2, be out of shape corpulent bacili: The meeting after pollution makes beer produces ingredient of 2 armour sulfur. It is in PH under 3.9 when cannot grow, but be able to bear or endure 6.0% alcohol.

3, lactobacillus: It is the main bacterium that beer works pollutes, include lactobacillus and sufficient coccus among them two are belonged to. They are extensive consist in ferments in fluid of incomplete of coal tub, conduit, valve, beer. Former do not be able to bear or endure hops and grow below microtherm slow, do not pollute beer to ferment so process; Latter meeting brings about beer acidification, produce double acetyl ingredient, can secrete pod film polysaccharide at the same time, make beer ropy, cloudy.

4, acetic acid bacterium: Can pollute beer through air. The meeting after pollution makes beer has apparent tart flavor and cloudy. Not sensitive to hops, acid-proof be able to bear or endure alcohol is strong.

5, ferment bacterium of single born of the same parents: Grow inside wider PH range. The meeting after pollution makes beer changes flavour.

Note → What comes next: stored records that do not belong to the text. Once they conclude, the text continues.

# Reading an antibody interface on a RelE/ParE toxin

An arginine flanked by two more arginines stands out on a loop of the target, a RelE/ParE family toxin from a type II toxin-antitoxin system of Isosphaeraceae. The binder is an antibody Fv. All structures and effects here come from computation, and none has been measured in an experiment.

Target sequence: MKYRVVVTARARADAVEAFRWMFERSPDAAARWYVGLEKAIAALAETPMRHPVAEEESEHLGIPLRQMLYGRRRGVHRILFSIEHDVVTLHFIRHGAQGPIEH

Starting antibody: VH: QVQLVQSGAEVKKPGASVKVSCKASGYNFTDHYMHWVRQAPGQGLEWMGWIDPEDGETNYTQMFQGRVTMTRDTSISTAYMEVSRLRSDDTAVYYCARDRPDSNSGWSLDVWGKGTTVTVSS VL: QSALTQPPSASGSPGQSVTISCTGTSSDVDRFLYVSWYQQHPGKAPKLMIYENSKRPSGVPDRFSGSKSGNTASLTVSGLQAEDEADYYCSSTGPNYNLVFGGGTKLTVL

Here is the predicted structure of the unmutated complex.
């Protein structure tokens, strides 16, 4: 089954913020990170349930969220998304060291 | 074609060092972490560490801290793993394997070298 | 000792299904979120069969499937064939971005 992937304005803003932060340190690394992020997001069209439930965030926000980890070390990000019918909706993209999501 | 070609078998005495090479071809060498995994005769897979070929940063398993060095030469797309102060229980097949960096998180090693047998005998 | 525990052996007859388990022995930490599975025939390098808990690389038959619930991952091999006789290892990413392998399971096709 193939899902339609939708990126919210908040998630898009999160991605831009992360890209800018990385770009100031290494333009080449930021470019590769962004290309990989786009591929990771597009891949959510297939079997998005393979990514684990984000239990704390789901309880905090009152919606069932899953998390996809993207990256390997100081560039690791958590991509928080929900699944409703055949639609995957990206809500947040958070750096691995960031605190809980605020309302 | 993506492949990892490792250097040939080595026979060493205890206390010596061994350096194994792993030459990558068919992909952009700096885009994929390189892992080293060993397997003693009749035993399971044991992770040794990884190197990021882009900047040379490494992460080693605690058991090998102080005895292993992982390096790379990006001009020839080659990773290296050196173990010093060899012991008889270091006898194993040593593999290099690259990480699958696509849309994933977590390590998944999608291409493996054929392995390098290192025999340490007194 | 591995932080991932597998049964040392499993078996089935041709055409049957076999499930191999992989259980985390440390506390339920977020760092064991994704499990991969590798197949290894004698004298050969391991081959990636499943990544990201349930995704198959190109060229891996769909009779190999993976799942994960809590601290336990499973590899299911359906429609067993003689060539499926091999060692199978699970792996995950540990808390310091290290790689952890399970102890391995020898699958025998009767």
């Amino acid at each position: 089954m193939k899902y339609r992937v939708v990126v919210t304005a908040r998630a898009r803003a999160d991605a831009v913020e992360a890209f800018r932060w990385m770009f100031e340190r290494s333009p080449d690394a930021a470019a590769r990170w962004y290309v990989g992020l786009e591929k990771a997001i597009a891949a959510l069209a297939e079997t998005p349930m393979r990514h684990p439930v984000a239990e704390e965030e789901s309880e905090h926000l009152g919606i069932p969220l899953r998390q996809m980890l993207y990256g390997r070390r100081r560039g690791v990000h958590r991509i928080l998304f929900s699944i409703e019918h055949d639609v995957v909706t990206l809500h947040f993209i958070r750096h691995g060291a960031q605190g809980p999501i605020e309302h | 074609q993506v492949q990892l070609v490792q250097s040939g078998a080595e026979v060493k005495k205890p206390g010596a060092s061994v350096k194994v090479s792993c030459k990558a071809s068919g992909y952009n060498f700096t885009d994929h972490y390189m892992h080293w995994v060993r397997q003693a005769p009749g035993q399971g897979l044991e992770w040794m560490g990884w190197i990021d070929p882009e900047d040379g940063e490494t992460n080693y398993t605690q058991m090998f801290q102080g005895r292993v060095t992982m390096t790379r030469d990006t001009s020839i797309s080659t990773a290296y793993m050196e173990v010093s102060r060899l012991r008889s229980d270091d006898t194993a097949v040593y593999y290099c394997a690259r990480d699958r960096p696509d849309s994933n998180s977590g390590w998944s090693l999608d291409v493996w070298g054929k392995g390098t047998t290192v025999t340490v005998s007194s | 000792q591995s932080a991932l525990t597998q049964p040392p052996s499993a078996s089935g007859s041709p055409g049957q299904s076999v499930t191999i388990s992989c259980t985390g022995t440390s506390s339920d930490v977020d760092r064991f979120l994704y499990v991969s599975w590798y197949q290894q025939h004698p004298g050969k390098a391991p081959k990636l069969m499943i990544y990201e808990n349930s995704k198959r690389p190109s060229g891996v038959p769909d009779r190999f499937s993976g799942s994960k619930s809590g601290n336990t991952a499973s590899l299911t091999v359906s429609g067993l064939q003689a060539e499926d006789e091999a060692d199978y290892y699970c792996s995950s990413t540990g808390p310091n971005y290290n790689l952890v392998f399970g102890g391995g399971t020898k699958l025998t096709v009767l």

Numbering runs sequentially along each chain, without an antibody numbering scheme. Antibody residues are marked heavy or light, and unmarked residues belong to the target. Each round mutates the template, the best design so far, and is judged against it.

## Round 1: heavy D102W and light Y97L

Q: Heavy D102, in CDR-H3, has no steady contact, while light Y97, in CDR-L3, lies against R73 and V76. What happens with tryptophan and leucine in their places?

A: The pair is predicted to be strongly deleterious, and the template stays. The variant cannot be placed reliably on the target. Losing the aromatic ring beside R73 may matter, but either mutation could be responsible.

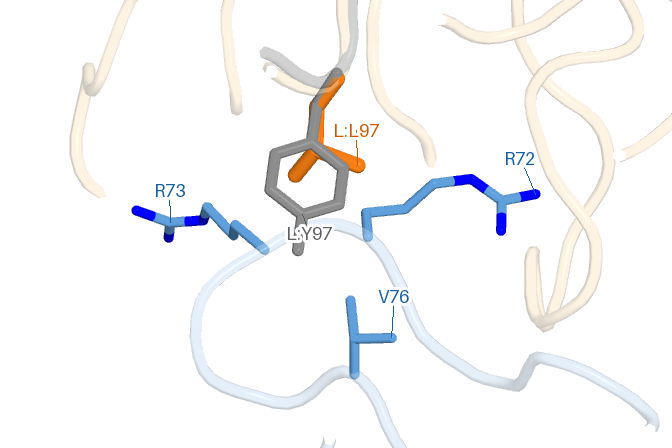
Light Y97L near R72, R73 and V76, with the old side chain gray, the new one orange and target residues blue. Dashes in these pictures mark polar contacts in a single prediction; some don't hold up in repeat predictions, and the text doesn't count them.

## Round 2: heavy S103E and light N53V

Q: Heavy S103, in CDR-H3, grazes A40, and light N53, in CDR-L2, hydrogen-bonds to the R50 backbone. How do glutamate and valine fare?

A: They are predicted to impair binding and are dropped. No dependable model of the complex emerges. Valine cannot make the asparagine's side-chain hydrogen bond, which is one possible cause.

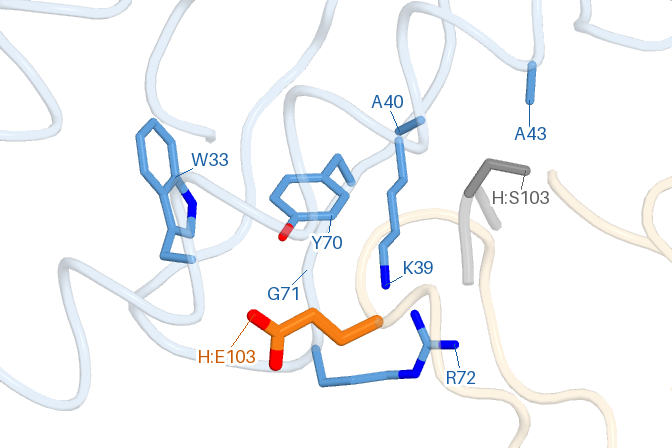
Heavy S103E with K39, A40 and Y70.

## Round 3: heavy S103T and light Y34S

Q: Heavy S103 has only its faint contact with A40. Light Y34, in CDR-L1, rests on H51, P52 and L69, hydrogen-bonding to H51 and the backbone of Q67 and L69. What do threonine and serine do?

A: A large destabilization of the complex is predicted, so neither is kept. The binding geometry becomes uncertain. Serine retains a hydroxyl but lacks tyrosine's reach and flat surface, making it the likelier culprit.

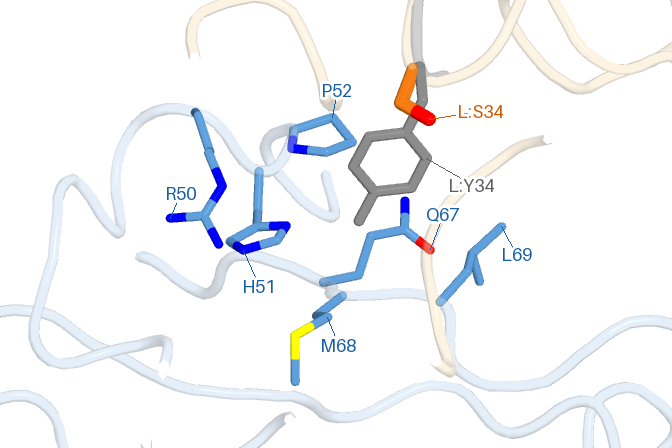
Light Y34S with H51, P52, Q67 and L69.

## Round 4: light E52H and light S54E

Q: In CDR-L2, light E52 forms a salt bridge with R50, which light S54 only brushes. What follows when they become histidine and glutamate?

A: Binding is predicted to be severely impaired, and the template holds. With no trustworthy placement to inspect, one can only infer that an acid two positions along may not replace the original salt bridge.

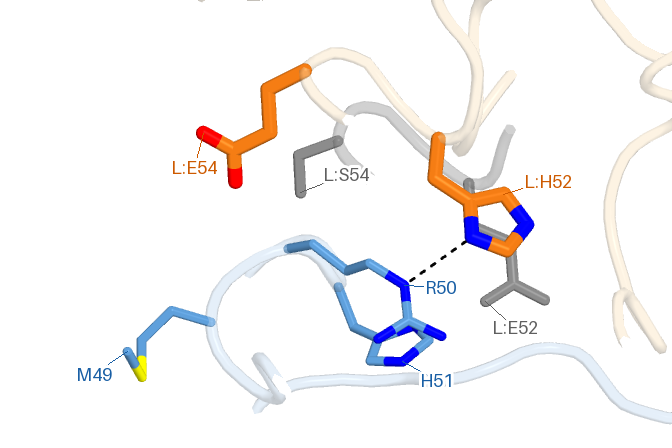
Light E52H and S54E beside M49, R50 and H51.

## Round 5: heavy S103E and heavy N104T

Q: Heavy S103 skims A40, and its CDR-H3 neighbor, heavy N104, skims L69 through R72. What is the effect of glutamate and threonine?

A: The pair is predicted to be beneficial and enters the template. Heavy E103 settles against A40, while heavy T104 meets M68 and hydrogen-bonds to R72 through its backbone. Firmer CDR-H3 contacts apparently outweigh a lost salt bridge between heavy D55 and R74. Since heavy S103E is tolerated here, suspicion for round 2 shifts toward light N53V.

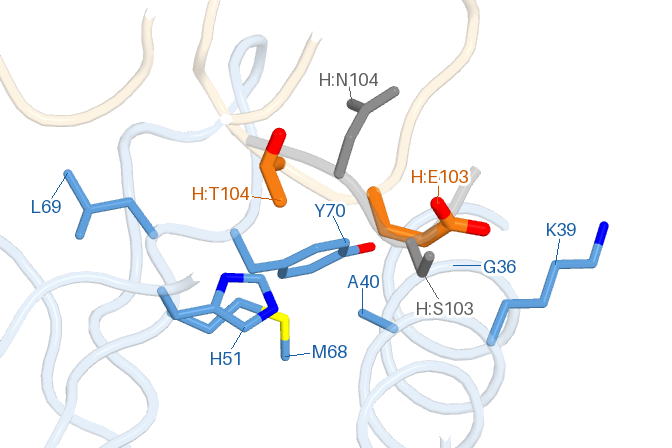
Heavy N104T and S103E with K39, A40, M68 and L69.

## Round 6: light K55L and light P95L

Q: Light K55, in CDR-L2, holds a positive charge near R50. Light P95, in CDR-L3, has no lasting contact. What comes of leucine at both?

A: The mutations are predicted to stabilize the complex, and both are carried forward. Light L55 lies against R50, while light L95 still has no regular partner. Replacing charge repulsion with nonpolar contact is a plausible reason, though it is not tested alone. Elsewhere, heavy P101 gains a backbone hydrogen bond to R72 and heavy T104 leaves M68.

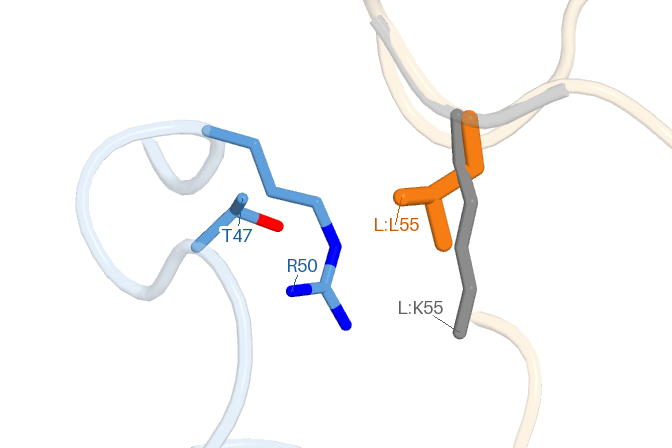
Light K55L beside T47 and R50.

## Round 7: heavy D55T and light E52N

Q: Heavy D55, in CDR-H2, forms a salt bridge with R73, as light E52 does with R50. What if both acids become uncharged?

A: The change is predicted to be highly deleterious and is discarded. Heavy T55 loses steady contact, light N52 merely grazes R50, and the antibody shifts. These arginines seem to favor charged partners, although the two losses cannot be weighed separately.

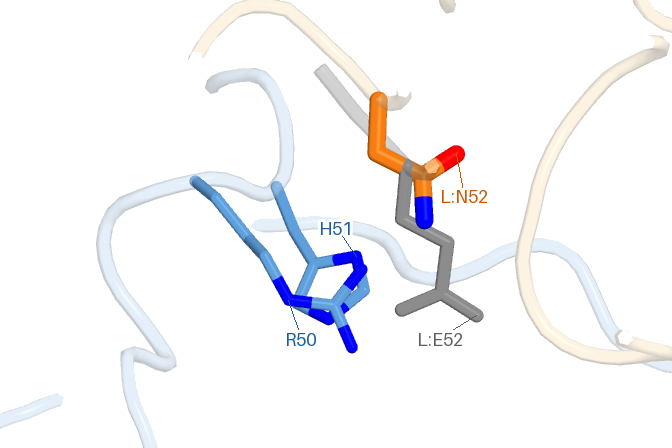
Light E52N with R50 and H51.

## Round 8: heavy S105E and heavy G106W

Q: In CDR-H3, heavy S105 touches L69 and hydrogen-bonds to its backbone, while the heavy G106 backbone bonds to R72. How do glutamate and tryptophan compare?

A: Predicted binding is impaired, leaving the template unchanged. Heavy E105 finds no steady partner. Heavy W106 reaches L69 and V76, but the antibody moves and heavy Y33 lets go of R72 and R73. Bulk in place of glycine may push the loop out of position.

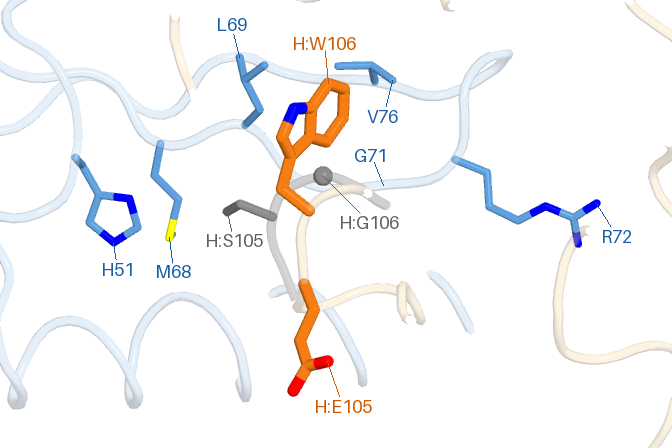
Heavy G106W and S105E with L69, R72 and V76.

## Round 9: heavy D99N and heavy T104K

Not sensitive to hops, acid-proof be able to bear or endure alcohol is strong.

6, other miscellaneous bacterium: If beer is gigantic,the metropolis such as form coccus brings bad taste to beer.

Accordingly, in beer brew process, ? Make sure beer is planted yeasty absolutely dominant position, and increase as far as possible right other microbial control, it is the key that assures beer character.